Hence when Bill concludes his post by saying: 

[Ed] has not given me a reason why I should accept argument A below over argument B: 

Argument A:  The human soul can exist apart from its body; the human soul is the form of the human body; therefore, there are forms that can exist apart from the matter they inform. 

Argument B:  The human soul can exist apart from its body; no form can exist apart from the matter it informs; therefore, the human soul is not the form of the human body. 

the trouble is that I have not been trying to convince Bill to accept argument A over argument B.  Rather, I have been trying to convince him that argument A, no less than argument B, is an argument someone could adopt on purely philosophical grounds, and not merely on Christian apologetic grounds.  And I think I have shown that that much is true.  (For those who are interested, you can find my most detailed discussion and defense of hylemorphic dualism in chapter 4 of Aquinas.)

I want to end this post by emphasizing how much I value Bill’s criticisms.  I think that the most formidable general metaphysical systems fall into three categories: the broadly Aristotelian approach, especially as developed by Scholastics like Thomists, Scotists, and Suarezians; the broadly Platonic approach, especially as developed within the Neo-Platonic tradition; and the broad rationalist-idealist approach represented by moderns like Leibniz, Bradley, Whitehead, and many others.  Needless to say, my sympathies are with the first camp.  Bill, at least as I read him, tends to sympathize more with lines of argument representative of the latter two camps (which is not to say that he is “a Platonist” or “a rationalist” or “an idealist,” full stop).  The three traditions are united in their opposition to the naturalism that dominates contemporary philosophy, which dominance is (as I see it) historically aberrant and temporary, since naturalism is the least plausible of the alternatives.  (Most naturalists think otherwise, of course.  But as it happens, most naturalists also seem to know little of the other three traditions in question except the crudest caricatures, as is obvious to any Aristotelian, Platonist, rationalist, or idealist who reads what naturalists have to say about these systems.)

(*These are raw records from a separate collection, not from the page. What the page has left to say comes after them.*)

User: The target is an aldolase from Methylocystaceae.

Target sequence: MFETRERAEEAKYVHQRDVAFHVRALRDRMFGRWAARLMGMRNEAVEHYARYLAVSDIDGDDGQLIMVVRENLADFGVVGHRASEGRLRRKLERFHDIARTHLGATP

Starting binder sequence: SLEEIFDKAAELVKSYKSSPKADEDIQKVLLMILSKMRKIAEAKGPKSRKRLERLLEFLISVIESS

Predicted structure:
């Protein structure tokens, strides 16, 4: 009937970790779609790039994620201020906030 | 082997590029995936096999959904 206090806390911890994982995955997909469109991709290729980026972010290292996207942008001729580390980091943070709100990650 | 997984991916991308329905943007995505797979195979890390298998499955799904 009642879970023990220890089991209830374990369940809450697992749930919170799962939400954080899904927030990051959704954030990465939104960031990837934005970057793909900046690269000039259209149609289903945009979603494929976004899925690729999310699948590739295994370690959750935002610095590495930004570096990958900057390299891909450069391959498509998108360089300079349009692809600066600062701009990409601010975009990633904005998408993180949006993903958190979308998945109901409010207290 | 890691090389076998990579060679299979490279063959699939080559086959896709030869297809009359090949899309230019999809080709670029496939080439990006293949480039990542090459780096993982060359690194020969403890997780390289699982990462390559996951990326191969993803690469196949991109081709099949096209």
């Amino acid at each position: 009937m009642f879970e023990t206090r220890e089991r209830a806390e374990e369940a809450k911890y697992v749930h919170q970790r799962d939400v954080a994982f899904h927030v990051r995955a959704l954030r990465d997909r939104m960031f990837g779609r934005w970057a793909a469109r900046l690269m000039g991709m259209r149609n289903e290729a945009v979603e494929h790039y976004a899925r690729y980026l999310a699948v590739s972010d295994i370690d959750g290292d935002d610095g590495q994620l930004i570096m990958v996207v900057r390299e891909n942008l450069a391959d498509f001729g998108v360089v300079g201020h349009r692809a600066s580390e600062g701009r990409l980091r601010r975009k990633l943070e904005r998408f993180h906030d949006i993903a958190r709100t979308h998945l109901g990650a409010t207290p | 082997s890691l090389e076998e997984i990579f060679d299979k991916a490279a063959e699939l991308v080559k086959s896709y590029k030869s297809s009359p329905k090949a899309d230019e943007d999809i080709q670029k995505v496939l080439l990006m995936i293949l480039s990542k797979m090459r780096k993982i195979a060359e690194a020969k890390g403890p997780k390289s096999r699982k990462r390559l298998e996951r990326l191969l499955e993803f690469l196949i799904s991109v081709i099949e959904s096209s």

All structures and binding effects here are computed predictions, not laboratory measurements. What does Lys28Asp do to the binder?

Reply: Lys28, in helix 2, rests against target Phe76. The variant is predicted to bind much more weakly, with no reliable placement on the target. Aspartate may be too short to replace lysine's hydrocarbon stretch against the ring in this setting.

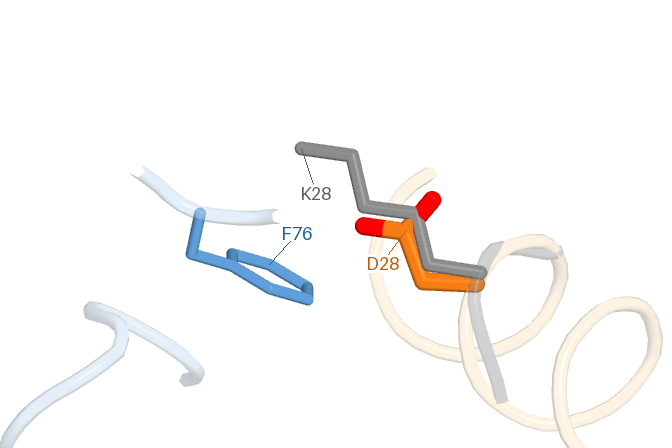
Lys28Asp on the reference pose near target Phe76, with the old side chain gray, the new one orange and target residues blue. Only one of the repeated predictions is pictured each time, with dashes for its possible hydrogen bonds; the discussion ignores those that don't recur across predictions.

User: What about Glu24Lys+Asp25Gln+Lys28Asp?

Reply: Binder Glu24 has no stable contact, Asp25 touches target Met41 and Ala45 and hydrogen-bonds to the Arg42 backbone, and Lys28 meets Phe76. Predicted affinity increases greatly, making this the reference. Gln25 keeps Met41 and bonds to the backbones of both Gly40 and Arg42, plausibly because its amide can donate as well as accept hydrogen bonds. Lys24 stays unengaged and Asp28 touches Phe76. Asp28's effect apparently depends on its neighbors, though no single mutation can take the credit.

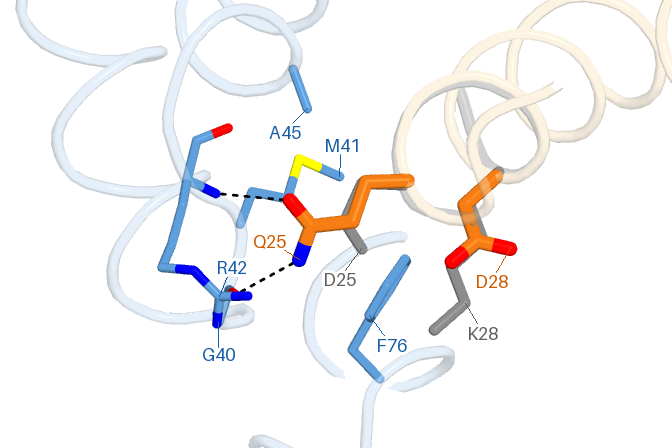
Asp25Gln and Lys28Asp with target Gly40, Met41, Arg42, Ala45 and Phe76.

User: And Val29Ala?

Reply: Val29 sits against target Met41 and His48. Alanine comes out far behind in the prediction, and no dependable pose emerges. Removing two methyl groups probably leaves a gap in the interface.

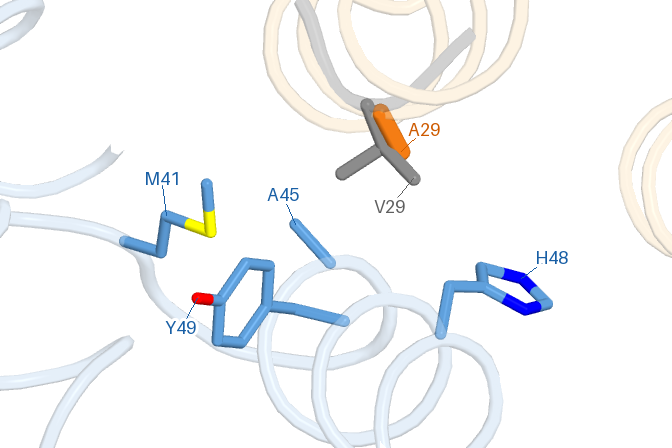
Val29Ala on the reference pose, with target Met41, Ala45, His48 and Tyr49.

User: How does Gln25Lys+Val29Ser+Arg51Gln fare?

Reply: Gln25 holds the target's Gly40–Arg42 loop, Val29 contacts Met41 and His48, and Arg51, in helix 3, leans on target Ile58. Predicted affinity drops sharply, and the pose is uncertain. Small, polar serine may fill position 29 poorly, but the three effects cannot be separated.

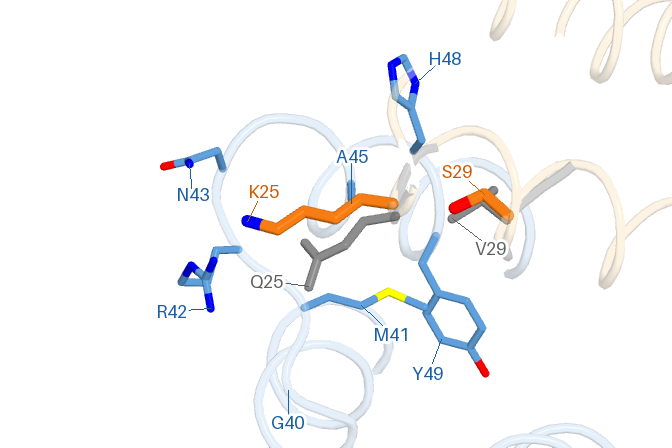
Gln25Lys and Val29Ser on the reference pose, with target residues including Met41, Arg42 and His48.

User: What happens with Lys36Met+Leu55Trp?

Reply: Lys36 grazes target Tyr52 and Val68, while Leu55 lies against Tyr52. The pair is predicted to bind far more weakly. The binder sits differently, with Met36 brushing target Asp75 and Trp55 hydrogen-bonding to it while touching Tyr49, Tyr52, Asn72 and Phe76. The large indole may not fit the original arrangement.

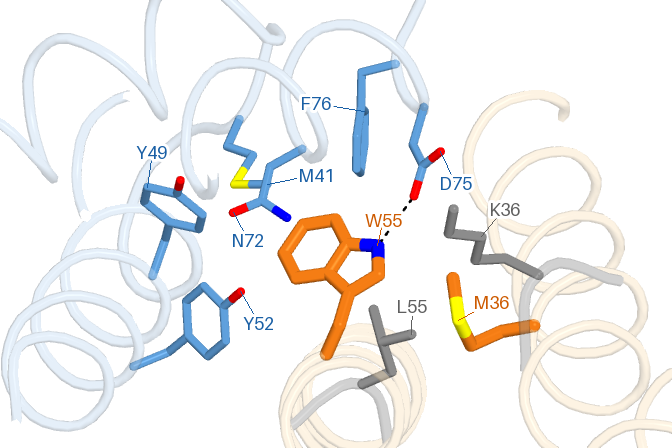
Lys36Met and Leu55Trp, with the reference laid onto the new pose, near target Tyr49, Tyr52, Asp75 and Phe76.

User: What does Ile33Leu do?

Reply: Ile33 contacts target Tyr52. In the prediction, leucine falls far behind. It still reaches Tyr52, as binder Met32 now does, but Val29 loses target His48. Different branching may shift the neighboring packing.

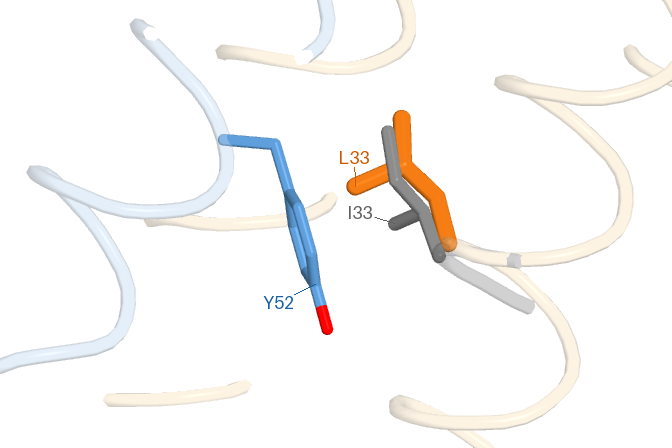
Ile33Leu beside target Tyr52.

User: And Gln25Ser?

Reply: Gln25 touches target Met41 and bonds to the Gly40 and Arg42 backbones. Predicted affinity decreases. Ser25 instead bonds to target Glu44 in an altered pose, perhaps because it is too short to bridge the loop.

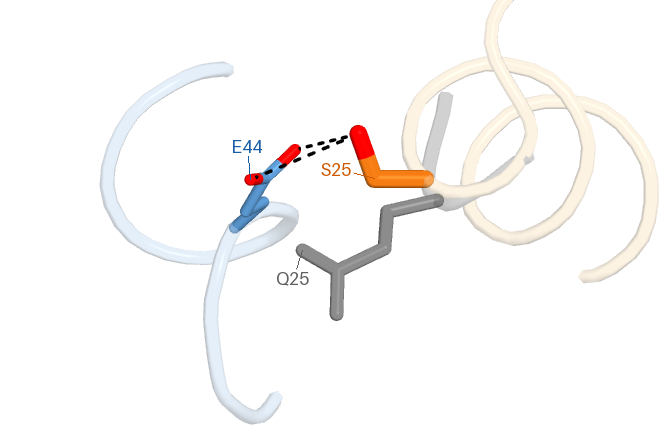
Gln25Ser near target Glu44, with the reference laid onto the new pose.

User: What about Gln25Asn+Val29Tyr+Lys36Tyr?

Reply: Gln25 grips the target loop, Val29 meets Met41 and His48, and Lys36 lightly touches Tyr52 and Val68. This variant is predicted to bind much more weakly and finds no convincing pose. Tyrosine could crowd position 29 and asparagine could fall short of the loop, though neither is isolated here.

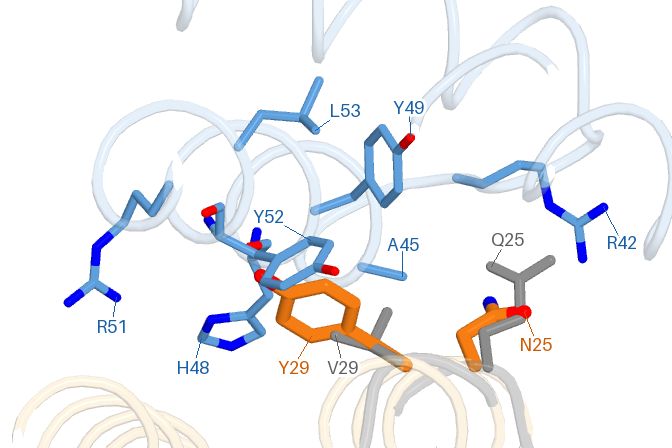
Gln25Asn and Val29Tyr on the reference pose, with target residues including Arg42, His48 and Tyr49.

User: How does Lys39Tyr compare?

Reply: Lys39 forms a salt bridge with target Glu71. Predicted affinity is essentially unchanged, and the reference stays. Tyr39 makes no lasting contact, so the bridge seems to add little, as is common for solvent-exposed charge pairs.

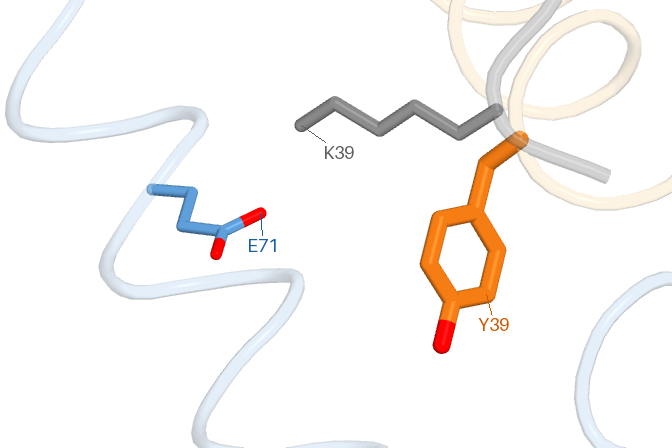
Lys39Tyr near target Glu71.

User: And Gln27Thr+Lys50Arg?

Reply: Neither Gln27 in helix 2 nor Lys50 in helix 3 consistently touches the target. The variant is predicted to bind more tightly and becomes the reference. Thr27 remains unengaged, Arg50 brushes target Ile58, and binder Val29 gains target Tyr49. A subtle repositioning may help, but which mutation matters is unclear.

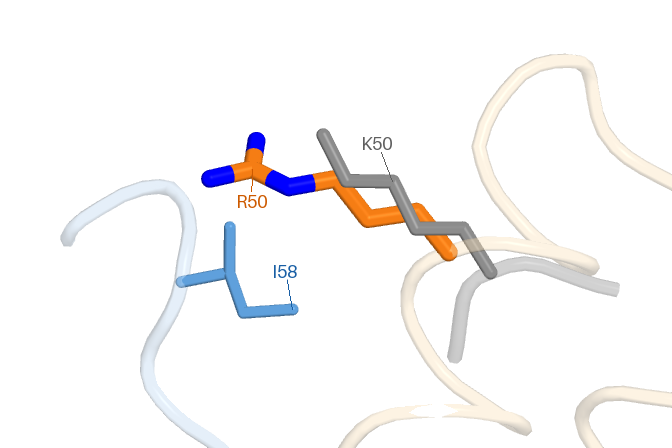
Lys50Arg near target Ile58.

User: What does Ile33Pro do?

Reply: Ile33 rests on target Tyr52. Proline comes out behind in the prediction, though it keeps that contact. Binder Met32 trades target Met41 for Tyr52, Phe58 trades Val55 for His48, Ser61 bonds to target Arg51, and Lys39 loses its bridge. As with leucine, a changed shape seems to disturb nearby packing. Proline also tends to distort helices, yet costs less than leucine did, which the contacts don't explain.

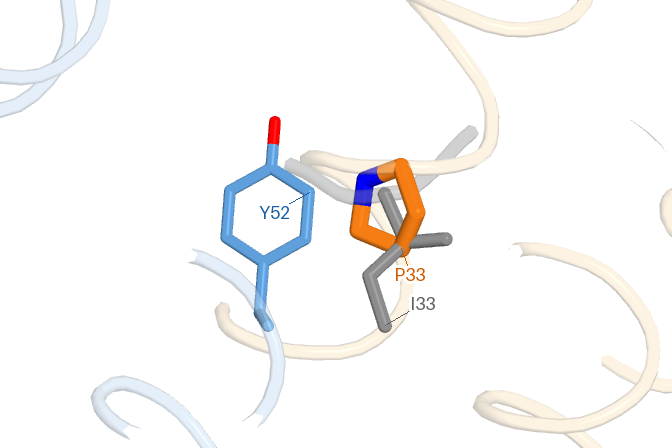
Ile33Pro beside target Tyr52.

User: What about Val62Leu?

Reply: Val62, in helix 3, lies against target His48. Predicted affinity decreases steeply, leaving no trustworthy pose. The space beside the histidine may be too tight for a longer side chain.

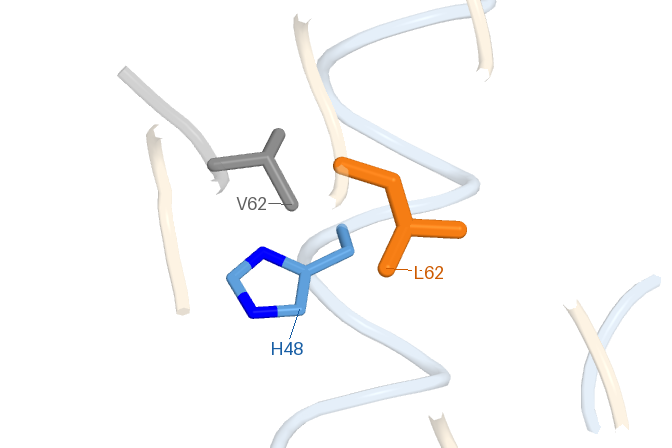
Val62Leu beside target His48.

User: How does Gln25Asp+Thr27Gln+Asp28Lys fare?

Given the shallow and historically ill-informed character of so much (not all, but much) contemporary naturalist argument, each of these three anti-naturalist systems has to look mainly to the other two rival systems for serious objections.  It is in that spirit -- and because of his erudition and philosophical acumen -- that I always value Bill’s criticisms.  (Incidentally, Bill’s very helpful remarks on my ACPQ paper “Existential Inertia and the Five Ways” saved me from a foolish mistake that I had made in the original draft.)